Ryan nodded. “Looks like.”

“I think we found them,” Krysty said confidently. “Looks like a public school. Definitely not private. Those are always surrounded by high walls to keep out the riffraff.”

“Must have been a hell of a fight,” Ryan added, imagining the battle in his mind. “Blasters, Molotov cocktails and some C-4 bombs. Went hand to hand over there.”

“Are those arrows in that fence?”

“Check. Somebody ran out of ammo.”

“Five, six months ago,” Jak mused. “Depending on rain.”

“Think the defenders were fighting the muties?”

Baring his teeth, Ryan exhaled and tried not to think of the passing of time. “Muties? Well, I sure as hell hope there’s nothing else in this hellhole that can attack a third-story window.”

“Don’t seem to be any sec men on patrol,” Krysty commented, angling the mirror. “Area looks empty.”

“No snipers or lookouts,” Jak agreed, studying the rooftops while unfolding the foil on one of his precious last sticks of Army chewing gum. He folded it in two and started to chew with his mouth closed. Breakfast had been cold wolf, and his tongue tasted as if something had died there.

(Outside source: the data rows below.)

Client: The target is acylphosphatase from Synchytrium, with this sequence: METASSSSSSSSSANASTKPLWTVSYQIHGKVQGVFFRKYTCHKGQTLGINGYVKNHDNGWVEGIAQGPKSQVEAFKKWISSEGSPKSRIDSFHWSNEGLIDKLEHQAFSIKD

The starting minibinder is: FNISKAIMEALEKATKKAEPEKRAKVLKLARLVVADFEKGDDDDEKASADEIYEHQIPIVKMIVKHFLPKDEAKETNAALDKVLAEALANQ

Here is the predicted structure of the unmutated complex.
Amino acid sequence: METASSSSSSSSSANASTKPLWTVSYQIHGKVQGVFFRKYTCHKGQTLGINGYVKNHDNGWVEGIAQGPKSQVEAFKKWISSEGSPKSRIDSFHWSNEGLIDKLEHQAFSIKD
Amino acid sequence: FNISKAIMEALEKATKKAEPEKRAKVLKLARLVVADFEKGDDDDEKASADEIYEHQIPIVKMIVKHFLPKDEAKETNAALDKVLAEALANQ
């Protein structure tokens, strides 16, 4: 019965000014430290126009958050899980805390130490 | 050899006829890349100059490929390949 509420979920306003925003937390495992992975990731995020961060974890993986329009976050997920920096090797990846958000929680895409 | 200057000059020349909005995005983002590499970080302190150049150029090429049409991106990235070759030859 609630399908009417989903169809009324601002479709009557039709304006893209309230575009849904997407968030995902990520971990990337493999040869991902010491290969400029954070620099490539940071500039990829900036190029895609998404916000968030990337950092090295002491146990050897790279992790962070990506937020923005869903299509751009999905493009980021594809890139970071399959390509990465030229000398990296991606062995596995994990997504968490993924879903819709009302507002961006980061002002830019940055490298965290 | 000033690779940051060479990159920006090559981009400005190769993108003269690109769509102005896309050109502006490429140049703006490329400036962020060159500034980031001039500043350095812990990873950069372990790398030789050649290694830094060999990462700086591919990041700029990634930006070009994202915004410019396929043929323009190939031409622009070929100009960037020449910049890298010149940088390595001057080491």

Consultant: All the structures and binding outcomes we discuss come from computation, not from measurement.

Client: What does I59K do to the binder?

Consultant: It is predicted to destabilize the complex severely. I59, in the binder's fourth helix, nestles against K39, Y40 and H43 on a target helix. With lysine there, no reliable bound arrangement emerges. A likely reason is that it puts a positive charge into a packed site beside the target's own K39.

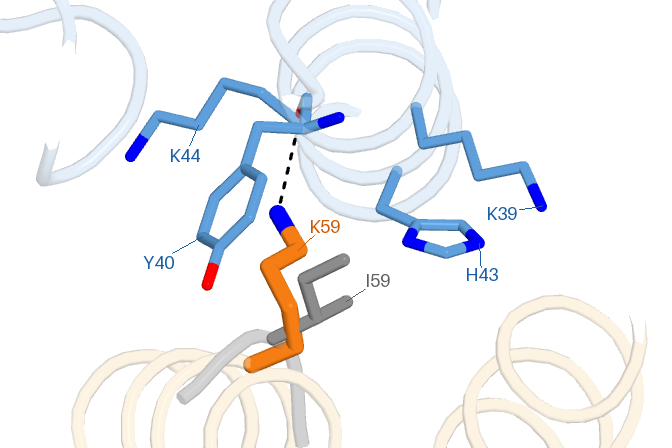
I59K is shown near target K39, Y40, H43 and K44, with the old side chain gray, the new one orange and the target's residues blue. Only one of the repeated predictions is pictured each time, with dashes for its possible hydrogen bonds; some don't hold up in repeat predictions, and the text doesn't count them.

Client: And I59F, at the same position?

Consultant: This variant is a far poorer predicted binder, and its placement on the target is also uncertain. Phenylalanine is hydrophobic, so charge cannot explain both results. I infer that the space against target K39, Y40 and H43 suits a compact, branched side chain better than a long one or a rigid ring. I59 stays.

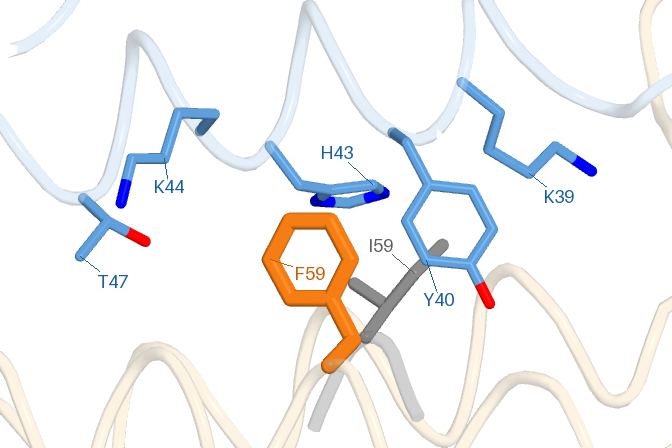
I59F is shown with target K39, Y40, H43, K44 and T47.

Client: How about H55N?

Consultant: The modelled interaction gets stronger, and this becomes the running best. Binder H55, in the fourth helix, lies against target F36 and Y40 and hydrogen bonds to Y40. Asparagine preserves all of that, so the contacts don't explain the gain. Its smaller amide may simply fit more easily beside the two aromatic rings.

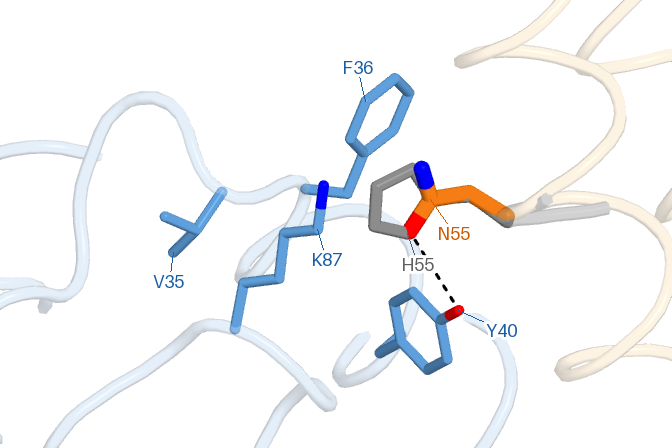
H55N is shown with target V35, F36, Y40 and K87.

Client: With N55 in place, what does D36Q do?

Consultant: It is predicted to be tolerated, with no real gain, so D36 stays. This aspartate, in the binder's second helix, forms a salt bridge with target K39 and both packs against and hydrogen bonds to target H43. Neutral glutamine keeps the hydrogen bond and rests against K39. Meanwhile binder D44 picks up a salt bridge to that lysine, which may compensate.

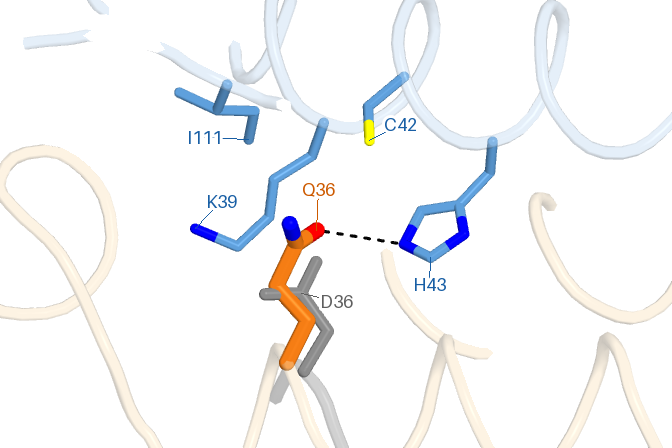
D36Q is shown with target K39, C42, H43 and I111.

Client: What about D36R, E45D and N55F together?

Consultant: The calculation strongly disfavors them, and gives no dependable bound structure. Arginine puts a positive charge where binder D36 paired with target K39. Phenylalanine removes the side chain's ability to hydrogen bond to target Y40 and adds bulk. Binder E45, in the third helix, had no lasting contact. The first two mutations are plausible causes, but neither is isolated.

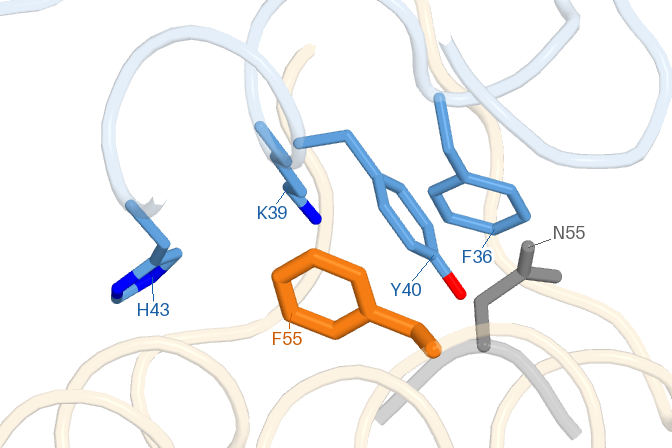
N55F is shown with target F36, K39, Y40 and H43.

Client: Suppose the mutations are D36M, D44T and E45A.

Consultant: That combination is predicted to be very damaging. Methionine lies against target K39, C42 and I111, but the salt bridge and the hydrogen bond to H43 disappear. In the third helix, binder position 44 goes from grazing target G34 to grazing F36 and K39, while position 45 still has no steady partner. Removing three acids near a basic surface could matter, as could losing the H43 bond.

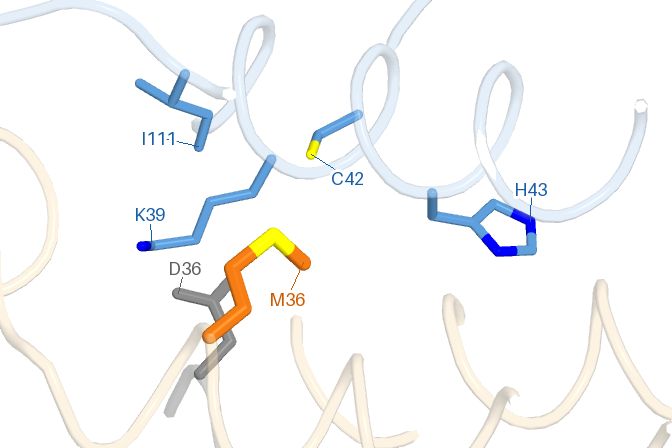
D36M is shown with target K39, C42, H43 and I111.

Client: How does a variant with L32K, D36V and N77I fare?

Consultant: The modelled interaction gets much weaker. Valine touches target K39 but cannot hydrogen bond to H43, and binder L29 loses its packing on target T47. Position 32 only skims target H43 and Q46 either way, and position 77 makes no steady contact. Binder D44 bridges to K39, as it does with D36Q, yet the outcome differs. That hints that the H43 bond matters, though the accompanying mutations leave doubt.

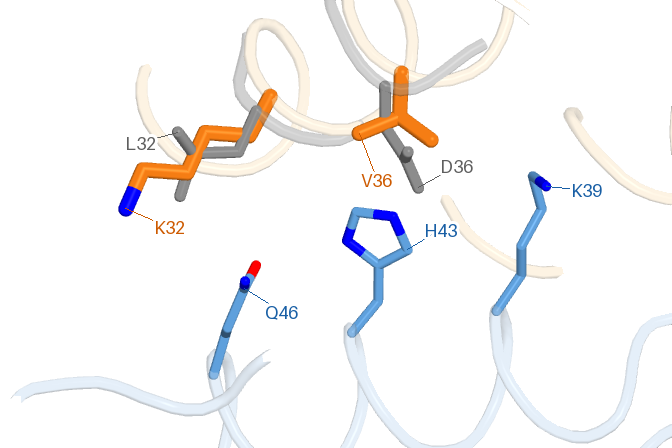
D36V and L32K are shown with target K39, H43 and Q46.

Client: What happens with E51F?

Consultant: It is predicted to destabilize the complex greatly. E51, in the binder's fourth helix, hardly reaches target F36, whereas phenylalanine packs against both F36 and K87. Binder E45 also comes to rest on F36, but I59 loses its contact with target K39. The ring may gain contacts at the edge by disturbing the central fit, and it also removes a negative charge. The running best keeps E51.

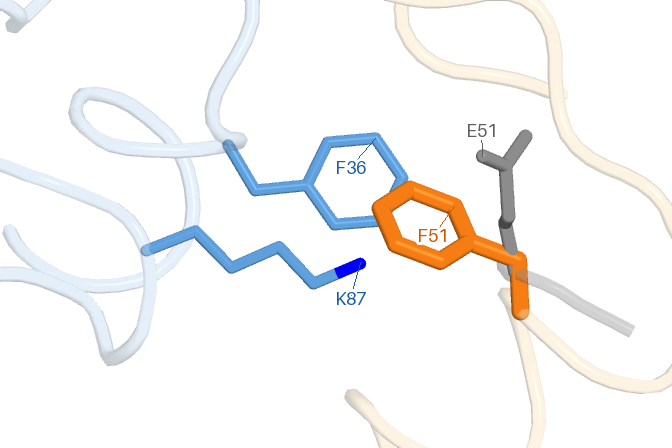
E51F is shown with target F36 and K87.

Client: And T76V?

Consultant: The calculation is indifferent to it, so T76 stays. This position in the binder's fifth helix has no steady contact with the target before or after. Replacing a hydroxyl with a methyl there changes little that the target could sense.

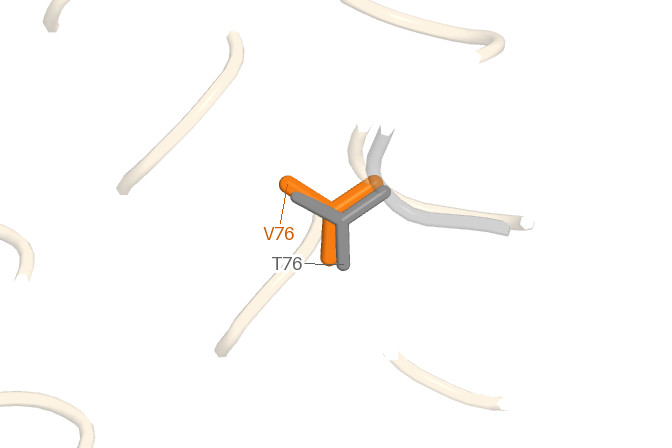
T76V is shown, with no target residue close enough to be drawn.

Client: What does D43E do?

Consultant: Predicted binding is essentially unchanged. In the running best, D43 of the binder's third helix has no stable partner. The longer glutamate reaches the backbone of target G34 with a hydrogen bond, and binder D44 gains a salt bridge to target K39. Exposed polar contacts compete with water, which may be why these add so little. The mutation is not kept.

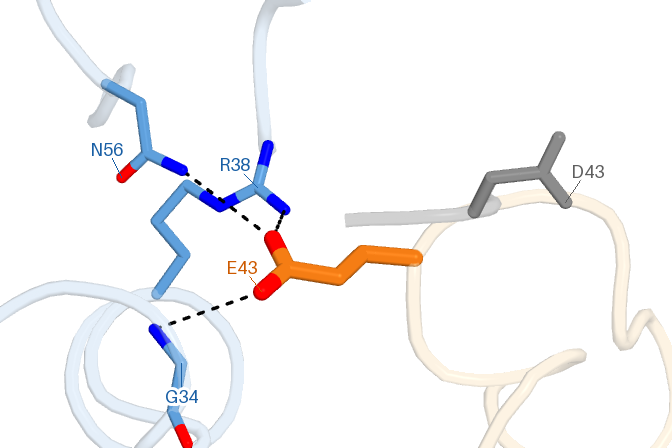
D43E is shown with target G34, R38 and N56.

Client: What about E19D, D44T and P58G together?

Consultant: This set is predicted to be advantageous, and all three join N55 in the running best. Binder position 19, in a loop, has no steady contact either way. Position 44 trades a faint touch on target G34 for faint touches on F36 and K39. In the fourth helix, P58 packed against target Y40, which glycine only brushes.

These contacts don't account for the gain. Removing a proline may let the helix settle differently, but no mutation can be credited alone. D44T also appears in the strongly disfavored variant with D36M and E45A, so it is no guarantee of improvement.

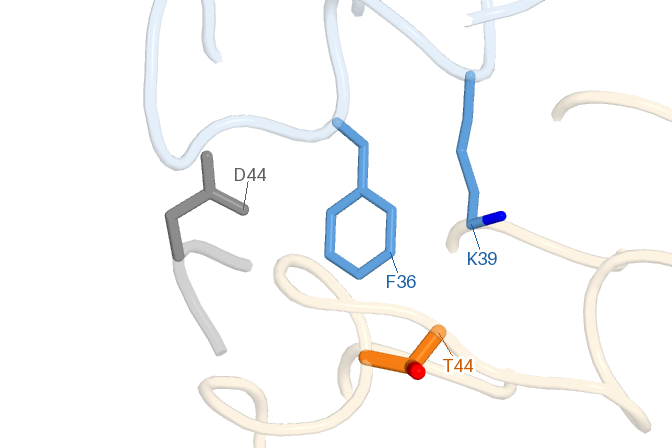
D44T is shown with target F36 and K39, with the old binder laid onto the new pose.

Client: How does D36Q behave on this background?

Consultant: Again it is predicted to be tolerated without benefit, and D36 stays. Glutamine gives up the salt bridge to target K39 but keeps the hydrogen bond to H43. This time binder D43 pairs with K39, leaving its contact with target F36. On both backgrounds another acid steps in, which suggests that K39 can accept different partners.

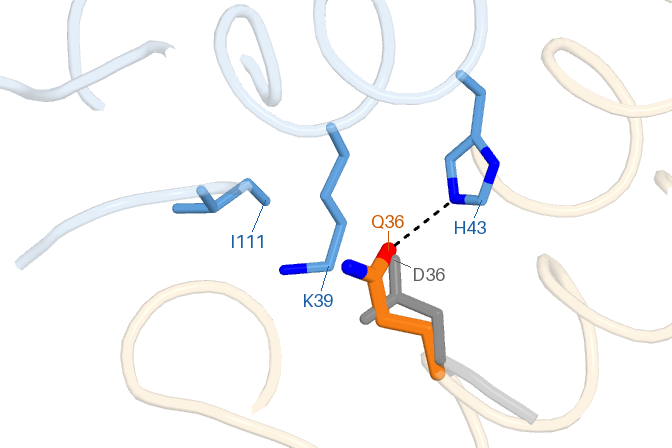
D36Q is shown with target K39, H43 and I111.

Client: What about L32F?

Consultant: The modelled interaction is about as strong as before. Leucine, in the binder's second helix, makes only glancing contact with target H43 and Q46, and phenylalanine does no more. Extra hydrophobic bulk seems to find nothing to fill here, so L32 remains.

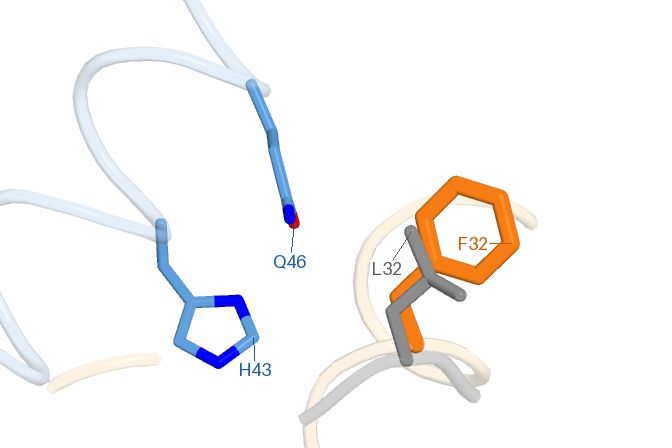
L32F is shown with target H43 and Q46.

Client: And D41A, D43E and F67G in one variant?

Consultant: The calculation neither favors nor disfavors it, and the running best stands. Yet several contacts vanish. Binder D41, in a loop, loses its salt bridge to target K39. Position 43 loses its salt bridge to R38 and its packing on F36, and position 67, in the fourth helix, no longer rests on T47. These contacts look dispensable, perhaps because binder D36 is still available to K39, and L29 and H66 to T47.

“Let’s take no chances,” Ryan told them, the hairs on the back of his neck stirring. He slicked them down with a palm. Something was wrong here; he could feel it. He just didn’t know what exactly. “Tracks leading to a burned-out school with nobody around. Smells bad to me. Could be a trap, and we know these folks are tricky. We’ll do a tight perimeter sweep, single file, two-yard spread. If there’s no activity, we go inside.”

“If this is a trap,” Krysty stated, taking her weapon in a double hand grip, “then they’ll want us alive, which gives us a tremendous edge in chilling them. Because we’re only interested in the kit. Don’t give a rat’s ass about them.”

Jak held up a restraining hand. “Wait for wind,” he said slowly. “Cover sound of boots. Wait…now.”